La legislación básica sobre procedimiento administrativo común y reguladora del sector público dio en 2015  un decidido e incuestionable impulso a la administración electrónica, en un intento de racionalización e impulso definitivo a lo que tantos años atrás se había planteado en la Ley de Acceso de los ciudadanos a los servicios públicos de 2007 (venía de mucho antes, allá por los años 90 -ley 32-, pero por simplificar).

En concreto, la disposición final 7ª de la ley 39/2015, de 1 de octubre estableció:

«Disposición final séptima. Entrada en vigor. La presente Ley entrará en vigor al año de su publicación en el «Boletín Oficial del Estado». No obstante, las previsiones relativas al registro electrónico de apoderamientos, registro electrónico, registro de empleados públicos habilitados, punto de acceso general electrónico de la Administración y archivo único electrónico producirán efectos a los dos años de la entrada en vigor de la Ley»

Muchos fuimos los que criticamos en su día esta disposición, que de facto retrasaba dos años más la plena aplicabilidad de la ley básica estatal, hasta el 2 de octubre de 2018, desinflando las expectativas generadas por el alcance de la reforma que se proponía, pues el registro electrónico, el punto de acceso y el archivo electrónico único eran -y son- piezas esenciales en la nueva arquitectura del procedimiento administrativo.

Ello, no obstante, no impedía que algunas administraciones fueran valientes y dedicaran recursos a avanzar en la línea que se proponía desde el Estado.

Pero no seamos incautos. Como casi nadie “hizo los deberes” en su día, el gobierno, que no el legislador, a través de un Decreto Ley (tan usado como criticado por todos los gobiernos y representantes políticos de todo pelaje y condición, con independencia de ocupar escaños en la bancada azul o ser poseedores del resto de los asientos del Congreso), con la ya acostumbrada “agostidad” (31/8/2018) pensó que la sociedad, sus ciudadanos, sus funcionarios y autoridades no estaban preparados para ello.

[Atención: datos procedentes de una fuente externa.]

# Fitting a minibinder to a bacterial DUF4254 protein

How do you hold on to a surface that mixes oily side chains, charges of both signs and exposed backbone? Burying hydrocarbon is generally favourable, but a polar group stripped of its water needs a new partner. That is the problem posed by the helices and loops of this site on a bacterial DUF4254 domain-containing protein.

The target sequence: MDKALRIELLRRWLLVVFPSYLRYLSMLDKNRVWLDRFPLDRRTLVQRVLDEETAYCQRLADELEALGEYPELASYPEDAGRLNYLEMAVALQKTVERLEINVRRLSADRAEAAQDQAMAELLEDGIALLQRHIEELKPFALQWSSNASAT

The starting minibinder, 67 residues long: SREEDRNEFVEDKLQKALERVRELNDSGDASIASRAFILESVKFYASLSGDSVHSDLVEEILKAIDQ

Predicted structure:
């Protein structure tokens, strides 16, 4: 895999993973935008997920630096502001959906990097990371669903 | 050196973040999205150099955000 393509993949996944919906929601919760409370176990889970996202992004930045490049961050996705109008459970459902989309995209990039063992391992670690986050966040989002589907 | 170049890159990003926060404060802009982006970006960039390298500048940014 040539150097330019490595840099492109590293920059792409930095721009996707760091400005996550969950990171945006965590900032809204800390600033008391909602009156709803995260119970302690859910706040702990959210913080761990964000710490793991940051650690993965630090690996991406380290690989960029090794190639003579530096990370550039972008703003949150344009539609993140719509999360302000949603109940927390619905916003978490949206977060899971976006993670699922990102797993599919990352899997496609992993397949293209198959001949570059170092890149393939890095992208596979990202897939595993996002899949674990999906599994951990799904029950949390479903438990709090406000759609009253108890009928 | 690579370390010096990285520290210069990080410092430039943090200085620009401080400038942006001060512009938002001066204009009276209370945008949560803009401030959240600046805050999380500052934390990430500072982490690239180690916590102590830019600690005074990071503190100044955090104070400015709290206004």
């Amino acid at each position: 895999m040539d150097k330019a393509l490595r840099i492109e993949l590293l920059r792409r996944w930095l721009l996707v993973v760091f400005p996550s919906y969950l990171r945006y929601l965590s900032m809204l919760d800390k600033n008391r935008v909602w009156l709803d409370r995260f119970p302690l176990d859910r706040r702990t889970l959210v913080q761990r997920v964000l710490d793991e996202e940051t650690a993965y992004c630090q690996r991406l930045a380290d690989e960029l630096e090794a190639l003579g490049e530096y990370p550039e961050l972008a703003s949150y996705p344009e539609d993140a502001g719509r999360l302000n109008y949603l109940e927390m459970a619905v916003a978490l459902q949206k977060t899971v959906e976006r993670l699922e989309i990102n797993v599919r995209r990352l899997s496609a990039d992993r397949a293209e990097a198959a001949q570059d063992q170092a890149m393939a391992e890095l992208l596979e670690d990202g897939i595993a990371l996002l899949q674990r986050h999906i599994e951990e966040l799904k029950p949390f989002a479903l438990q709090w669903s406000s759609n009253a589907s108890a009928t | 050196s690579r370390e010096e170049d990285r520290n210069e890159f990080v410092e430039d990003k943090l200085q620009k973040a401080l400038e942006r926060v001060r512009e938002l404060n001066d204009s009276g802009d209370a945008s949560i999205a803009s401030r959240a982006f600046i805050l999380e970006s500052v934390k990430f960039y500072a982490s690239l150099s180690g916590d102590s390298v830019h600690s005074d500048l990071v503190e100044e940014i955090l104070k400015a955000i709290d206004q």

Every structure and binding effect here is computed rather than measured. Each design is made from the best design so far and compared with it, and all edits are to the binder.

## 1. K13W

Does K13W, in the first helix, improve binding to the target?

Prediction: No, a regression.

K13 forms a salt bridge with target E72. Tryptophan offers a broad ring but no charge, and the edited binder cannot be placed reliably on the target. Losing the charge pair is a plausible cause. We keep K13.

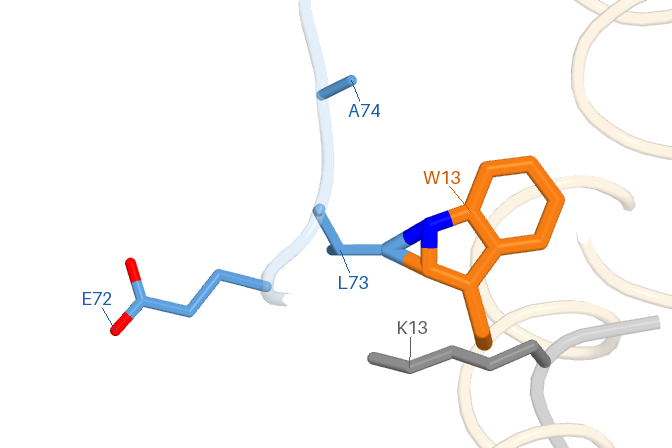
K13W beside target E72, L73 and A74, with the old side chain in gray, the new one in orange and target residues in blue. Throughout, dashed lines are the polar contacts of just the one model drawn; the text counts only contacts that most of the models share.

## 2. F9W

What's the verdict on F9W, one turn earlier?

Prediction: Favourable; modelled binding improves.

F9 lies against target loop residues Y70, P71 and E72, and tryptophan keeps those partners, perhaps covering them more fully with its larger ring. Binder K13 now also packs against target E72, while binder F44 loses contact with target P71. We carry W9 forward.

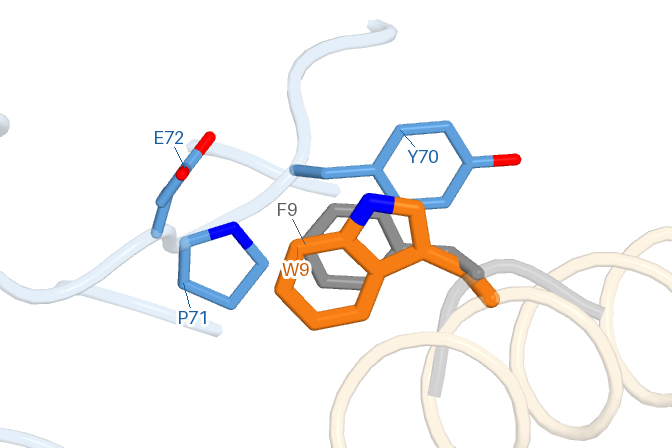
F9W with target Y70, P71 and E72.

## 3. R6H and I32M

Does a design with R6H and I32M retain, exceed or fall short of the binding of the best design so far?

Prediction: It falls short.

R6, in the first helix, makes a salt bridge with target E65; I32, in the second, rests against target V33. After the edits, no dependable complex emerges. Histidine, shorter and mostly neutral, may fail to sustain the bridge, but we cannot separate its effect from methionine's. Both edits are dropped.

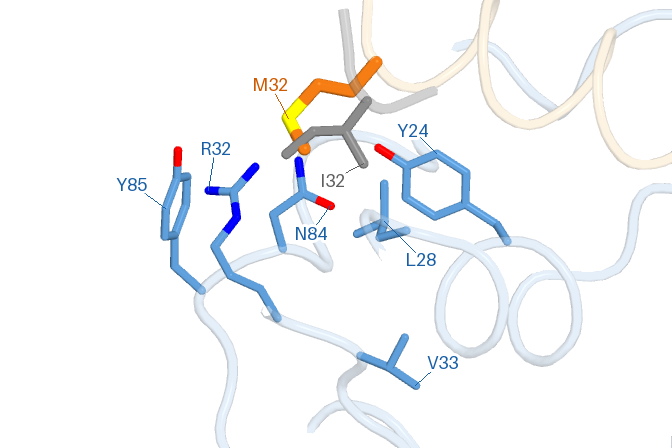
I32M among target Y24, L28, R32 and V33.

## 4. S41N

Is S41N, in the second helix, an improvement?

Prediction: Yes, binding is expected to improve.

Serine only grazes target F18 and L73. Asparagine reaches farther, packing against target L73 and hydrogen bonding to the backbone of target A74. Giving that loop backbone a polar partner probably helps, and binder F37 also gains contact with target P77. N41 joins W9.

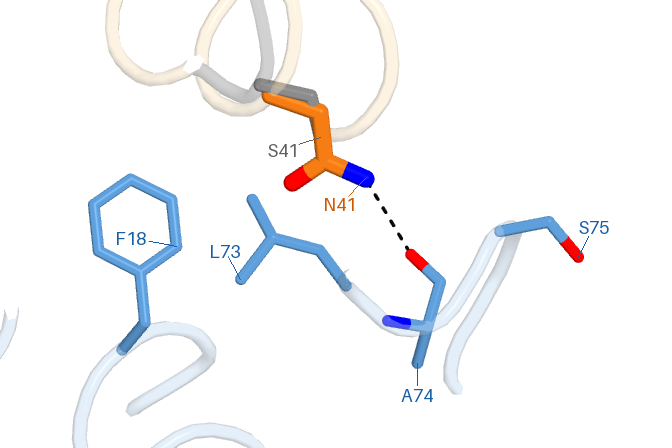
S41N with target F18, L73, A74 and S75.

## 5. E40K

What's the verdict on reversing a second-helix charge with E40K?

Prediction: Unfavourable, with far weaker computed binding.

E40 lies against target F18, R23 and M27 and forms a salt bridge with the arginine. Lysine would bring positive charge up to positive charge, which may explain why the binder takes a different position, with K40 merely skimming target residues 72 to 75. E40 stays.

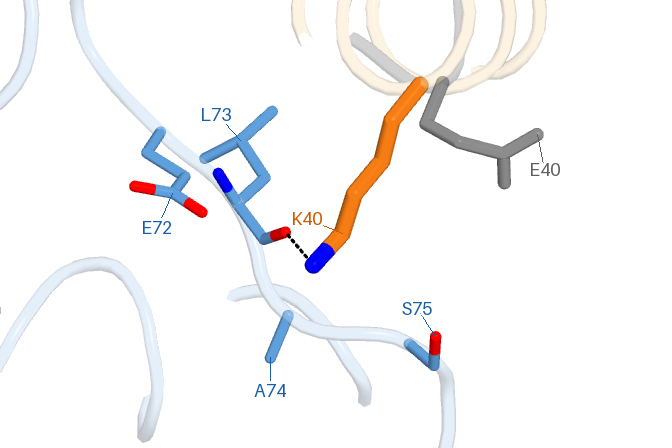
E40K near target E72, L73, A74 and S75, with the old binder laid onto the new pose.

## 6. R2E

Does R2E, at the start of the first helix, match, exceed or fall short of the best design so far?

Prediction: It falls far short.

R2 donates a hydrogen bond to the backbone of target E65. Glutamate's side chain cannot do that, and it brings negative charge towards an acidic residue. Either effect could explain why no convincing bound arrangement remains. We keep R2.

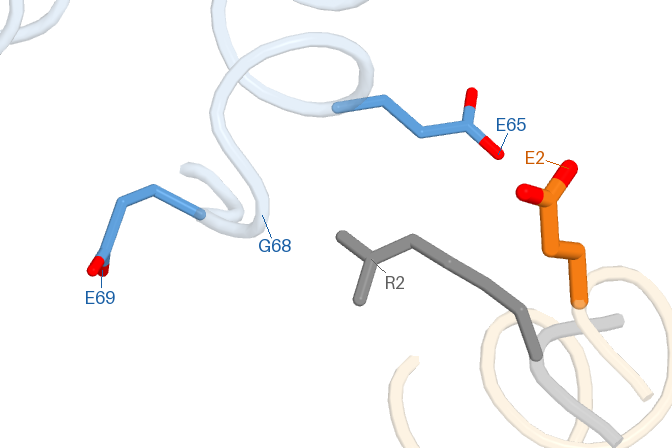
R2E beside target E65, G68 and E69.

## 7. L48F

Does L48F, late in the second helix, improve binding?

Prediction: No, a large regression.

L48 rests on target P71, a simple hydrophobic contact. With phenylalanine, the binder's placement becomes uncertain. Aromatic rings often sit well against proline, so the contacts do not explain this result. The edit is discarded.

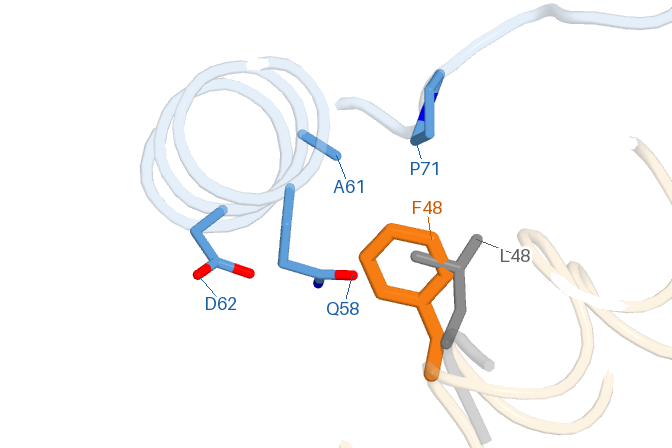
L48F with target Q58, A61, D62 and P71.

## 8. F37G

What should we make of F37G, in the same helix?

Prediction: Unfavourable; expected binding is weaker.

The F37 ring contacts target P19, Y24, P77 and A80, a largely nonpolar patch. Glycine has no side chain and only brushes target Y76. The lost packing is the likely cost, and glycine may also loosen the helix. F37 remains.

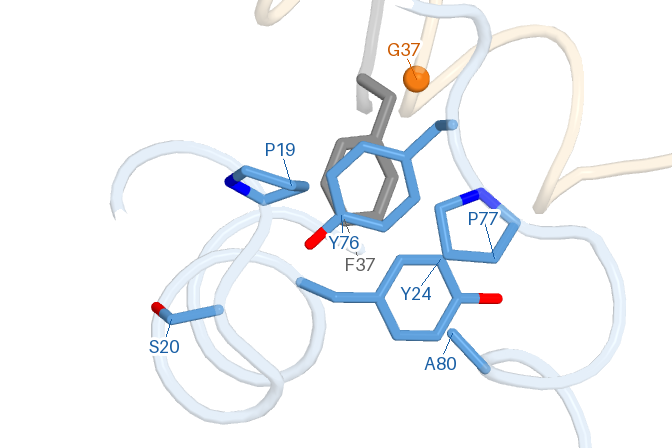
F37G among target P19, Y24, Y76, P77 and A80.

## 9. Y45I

Ello dio lugar a un nuevo retraso en la vigencia plena de las previsiones legales de 2015, a través de una “peculiar norma” (dechado no precisamente de rigor en técnica normativa), de la que reproduzco su título: «Real Decreto-ley 11/2018, de 31 de agosto, de transposición de directivas en materia de protección de los compromisos por pensiones con los trabajadores, prevención del blanqueo de capitales y requisitos de entrada y residencia de nacionales de países terceros y por el que se modifica la Ley 39/2015, de 1 de octubre, del Procedimiento Administrativo Común de las Administraciones Públicas».

Sí, han leído bien, no me he equivocado esta vez con el corta y pega del editor de textos. A través del incorporado con “nocturnidad” y a última hora TÍTULO V, titulado “Modificación de la Ley 39/2015, de 1 de octubre, del Procedimiento Administrativo Común de las Administraciones Públicas”, el Decreto Ley, luego convalidado por el Congreso como exige la Carta Magna (al fin y al cabo es el legislador ordinario) dedicó a ello su “Artículo sexto. Modificación de la Ley 39/2015, de 1 de octubre, del Procedimiento Administrativo Común de las Administraciones Públicas”, que dispuso: «Se modifica la disposición final séptima de la Ley 39/2015, de 1 de octubre, del Procedimiento Administrativo Común de las Administraciones Públicas, que queda redactada en los siguientes términos: «Disposición final séptima. Entrada en vigor. La presente Ley entrará en vigor al año de su publicación en el “Boletín Oficial del Estado”. No obstante, las previsiones relativas al registro electrónico de apoderamientos, registro electrónico, registro de empleados públicos habilitados, punto de acceso general electrónico de la Administración y archivo único electrónico producirán efectos a partir del día 2 de octubre de 2020».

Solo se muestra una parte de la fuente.